Vol. 284, Issue 1, 116-124, 1998

-Aminobutyric Acid_A Agonists Differentially Augment Gnawing Induced by Indirect-Acting Dopamine Agonists in C57BL/6J Mice¹

Ezio Tirelli², Beth Geter-Douglass and Jeffrey M. Witkin

Drug Development Group, Preclinical Pharmacology Laboratory, Addiction Research Center, National Institute on Drug Abuse, National Institutes of Health, Baltimore, Maryland

Evidence from structure-activity, molecular biology, ligand binding and behavioral studies has suggested potential differences in the pharmacological effects of indirect dopamine agonists. Striatal dopaminergic neurotransmission is under the regulatory control of GABAergic inputs.
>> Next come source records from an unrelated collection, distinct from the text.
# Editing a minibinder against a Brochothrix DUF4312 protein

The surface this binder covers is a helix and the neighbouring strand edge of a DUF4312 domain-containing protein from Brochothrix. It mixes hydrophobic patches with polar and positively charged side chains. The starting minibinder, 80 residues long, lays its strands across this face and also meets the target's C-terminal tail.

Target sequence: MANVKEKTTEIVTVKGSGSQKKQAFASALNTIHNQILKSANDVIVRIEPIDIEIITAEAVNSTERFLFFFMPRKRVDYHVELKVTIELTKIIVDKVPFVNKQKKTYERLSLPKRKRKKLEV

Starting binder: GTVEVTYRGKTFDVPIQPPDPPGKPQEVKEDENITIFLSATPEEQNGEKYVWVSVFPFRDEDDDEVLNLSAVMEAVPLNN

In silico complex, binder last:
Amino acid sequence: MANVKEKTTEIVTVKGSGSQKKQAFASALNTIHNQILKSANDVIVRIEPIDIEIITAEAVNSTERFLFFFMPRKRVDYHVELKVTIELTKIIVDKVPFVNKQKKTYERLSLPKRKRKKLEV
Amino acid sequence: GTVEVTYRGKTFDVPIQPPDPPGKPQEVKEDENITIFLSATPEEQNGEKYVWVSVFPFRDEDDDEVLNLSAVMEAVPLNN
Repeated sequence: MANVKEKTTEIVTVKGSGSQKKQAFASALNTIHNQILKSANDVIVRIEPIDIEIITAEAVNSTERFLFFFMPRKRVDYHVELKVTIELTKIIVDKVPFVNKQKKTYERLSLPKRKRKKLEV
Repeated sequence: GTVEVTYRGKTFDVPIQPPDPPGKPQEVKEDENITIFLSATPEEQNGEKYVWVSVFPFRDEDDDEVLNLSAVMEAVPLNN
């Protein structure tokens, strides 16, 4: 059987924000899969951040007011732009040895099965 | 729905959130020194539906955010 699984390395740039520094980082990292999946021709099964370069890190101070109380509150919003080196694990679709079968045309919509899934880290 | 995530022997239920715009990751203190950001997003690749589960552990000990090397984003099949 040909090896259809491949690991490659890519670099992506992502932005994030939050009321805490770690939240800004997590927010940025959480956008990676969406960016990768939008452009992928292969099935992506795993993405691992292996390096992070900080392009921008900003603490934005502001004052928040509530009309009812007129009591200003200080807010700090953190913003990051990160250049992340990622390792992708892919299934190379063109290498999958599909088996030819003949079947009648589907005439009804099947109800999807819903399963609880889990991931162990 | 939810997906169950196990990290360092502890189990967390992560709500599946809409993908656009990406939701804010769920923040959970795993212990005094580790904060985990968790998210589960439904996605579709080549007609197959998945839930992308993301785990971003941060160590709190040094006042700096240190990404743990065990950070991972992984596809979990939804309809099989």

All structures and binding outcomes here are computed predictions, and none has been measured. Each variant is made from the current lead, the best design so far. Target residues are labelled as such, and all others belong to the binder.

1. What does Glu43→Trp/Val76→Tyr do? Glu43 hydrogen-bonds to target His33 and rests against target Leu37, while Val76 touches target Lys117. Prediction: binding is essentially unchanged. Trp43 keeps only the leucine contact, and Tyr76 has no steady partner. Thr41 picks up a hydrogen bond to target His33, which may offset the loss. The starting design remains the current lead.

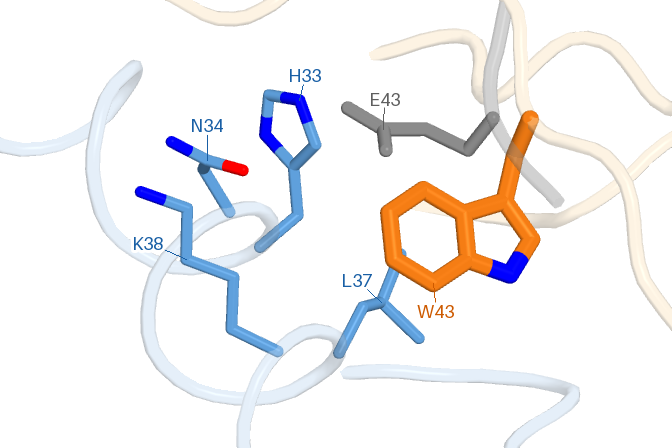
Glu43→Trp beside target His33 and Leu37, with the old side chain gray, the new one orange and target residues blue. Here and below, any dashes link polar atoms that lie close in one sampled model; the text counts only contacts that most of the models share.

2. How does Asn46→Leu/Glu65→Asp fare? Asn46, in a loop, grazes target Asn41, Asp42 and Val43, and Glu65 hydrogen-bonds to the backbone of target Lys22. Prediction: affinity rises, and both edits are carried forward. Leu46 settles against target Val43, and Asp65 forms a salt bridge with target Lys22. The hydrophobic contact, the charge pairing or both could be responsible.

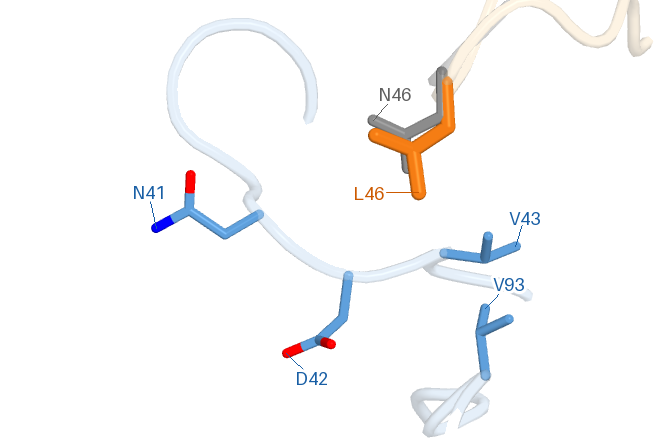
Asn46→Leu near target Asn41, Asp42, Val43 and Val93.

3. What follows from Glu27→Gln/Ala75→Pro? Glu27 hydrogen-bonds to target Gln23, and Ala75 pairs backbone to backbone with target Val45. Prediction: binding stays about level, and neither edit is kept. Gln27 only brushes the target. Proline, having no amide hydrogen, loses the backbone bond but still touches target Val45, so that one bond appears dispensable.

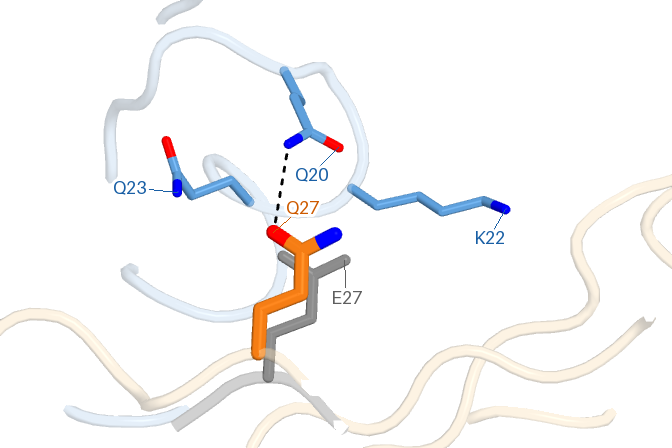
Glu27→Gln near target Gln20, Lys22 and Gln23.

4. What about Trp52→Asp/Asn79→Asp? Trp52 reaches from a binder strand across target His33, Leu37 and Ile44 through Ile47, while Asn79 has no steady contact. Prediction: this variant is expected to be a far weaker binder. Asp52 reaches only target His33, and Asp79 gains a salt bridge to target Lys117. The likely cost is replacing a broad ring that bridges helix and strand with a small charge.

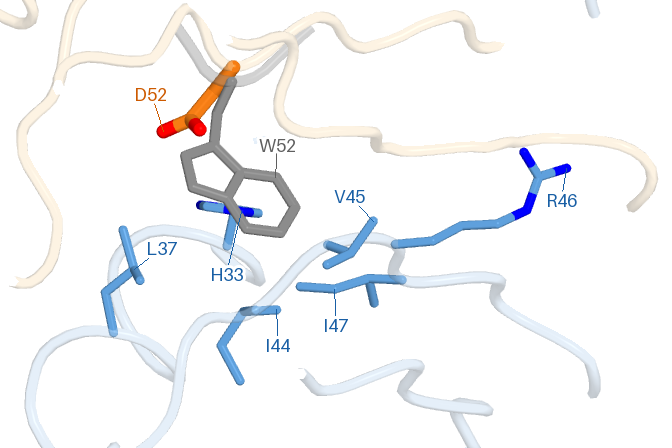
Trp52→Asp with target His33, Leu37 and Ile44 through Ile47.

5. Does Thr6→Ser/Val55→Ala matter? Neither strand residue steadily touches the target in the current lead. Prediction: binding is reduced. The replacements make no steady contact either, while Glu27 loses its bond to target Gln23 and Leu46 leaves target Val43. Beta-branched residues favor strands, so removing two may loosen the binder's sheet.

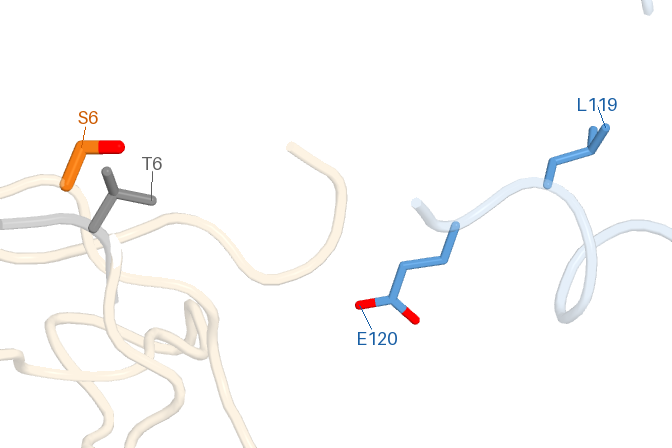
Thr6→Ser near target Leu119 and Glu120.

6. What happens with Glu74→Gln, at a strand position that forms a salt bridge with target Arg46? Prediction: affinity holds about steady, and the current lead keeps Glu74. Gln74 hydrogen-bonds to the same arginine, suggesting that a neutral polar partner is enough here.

The ability of agonists of -aminobutyric acid_A (GABA_A) receptors to enhance stereotyped gnawing was used as a method for dissociating the pharmacological effects of indirect-acting dopamine agonists. Gnawing on corrugated cardboard was studied in C57BL/6J mice. The GABA_A agonists, gaboxadol HCl (THIP) and muscimol, were not effective in augmenting gnawing in the presence of the direct-acting dopamine agonists, apomorphine, pergolide, RU 24213 or SKF 38393. In addition, THIP did not enhance the gnawing produced by cocaine, bupropion, GBR 12909 or WIN 35428. In contrast, THIP produced marked augmentation of the gnawing induced by methylphenidate, (+)-amphetamine, methamphetamine, amfonelic acid, indatraline, nomifensine, diclofensine, mazindol and GBR 12935. The qualitative differences in potentiation were not caused by differences in the maximal effect of the drugs alone, inadequate dose or routes of administration, or by differences in duration of action. Neither can the absence of potentiation be accounted for by unique effects of THIP; muscimol was only marginally effective in potentiating the effects of WIN 35428 and bupropion but completely inactive in augmenting the effects of cocaine and GBR 12909. Muscimol was efficacious in augmenting the effects of the drugs for which THIP was active. These results add to a small but growing literature that demonstrates differences in the in vitro and in vivo pharmacological effects of indirect dopamine agonists. The methods used here may help in defining the molecular and neural substrates of these differential effects.